At the line that includes "Leu45Pro + Glu46Gln overlaid", begin writing out the entries below exactly, and continue through the last line without adding anything.

[[ Exercise material, beginning ]]

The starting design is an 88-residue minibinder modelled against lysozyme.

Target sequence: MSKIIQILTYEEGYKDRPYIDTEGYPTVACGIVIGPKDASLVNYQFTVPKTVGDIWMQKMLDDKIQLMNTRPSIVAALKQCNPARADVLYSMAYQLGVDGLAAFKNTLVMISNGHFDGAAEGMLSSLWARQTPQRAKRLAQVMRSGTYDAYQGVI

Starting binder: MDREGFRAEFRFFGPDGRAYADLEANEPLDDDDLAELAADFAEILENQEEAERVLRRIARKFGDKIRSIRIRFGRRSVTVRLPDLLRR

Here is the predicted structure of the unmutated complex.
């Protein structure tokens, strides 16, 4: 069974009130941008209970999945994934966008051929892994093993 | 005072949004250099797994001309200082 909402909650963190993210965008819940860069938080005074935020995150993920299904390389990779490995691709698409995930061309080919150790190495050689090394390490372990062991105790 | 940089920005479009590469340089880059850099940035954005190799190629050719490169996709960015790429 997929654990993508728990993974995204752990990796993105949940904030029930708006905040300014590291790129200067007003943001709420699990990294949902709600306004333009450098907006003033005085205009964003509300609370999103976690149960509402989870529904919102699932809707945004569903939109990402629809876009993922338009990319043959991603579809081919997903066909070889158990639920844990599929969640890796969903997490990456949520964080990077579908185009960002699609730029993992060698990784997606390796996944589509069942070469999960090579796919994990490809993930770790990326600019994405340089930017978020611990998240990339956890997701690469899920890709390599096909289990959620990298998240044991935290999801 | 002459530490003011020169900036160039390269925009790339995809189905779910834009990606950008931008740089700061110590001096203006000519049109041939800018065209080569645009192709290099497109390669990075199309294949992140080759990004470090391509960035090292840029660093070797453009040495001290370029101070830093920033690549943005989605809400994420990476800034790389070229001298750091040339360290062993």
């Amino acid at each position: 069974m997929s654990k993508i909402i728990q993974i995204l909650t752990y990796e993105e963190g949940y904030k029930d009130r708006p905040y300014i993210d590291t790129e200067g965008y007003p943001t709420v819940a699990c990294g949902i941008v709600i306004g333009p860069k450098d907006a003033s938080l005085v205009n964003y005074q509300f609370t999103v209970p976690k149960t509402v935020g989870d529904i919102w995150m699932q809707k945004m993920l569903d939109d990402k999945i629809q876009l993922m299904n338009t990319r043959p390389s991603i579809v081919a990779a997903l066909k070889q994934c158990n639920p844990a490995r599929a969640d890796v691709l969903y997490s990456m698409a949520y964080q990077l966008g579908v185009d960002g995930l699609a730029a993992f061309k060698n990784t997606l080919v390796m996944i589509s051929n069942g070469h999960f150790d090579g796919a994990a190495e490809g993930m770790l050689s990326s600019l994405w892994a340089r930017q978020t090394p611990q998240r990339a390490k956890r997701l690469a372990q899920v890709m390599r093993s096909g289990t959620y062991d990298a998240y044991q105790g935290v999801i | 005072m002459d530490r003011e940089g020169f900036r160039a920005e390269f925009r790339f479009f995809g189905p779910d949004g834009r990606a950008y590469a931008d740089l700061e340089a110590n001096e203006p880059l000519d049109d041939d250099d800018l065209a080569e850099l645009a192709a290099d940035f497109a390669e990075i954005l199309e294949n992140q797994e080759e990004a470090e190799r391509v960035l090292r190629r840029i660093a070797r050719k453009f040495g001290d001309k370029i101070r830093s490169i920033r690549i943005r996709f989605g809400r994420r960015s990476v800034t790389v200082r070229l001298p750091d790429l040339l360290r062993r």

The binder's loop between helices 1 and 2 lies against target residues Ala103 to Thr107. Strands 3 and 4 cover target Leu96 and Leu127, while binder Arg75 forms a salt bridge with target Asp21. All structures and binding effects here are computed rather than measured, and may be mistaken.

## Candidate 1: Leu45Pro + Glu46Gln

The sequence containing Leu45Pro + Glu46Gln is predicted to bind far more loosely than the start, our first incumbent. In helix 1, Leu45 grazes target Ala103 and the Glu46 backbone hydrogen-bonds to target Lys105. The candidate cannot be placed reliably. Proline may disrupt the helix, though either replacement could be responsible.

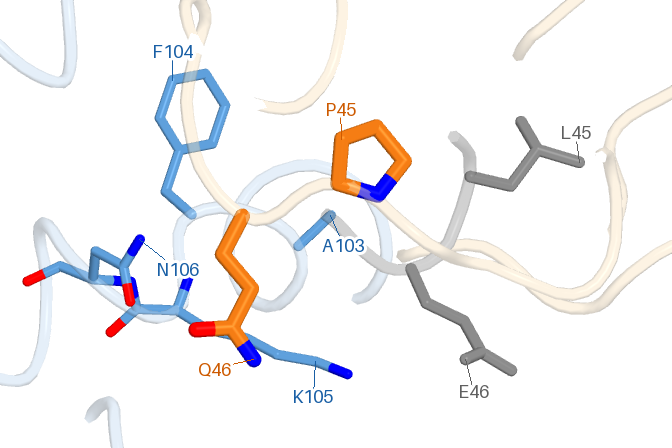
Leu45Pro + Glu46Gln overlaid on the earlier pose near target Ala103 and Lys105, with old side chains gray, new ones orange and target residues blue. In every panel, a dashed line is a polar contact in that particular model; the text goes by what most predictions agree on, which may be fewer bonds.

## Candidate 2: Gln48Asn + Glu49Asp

[[ Exercise material, end ]]

(Answer to the problem)
Leu45Pro + Glu46Gln overlaid on the earlier pose near target Ala103 and Lys105, with old side chains gray, new ones orange and target residues blue. In every panel, a dashed line is a polar contact in that particular model; the text goes by what most predictions agree on, which may be fewer bonds.

## Candidate 2: Gln48Asn + Glu49Asp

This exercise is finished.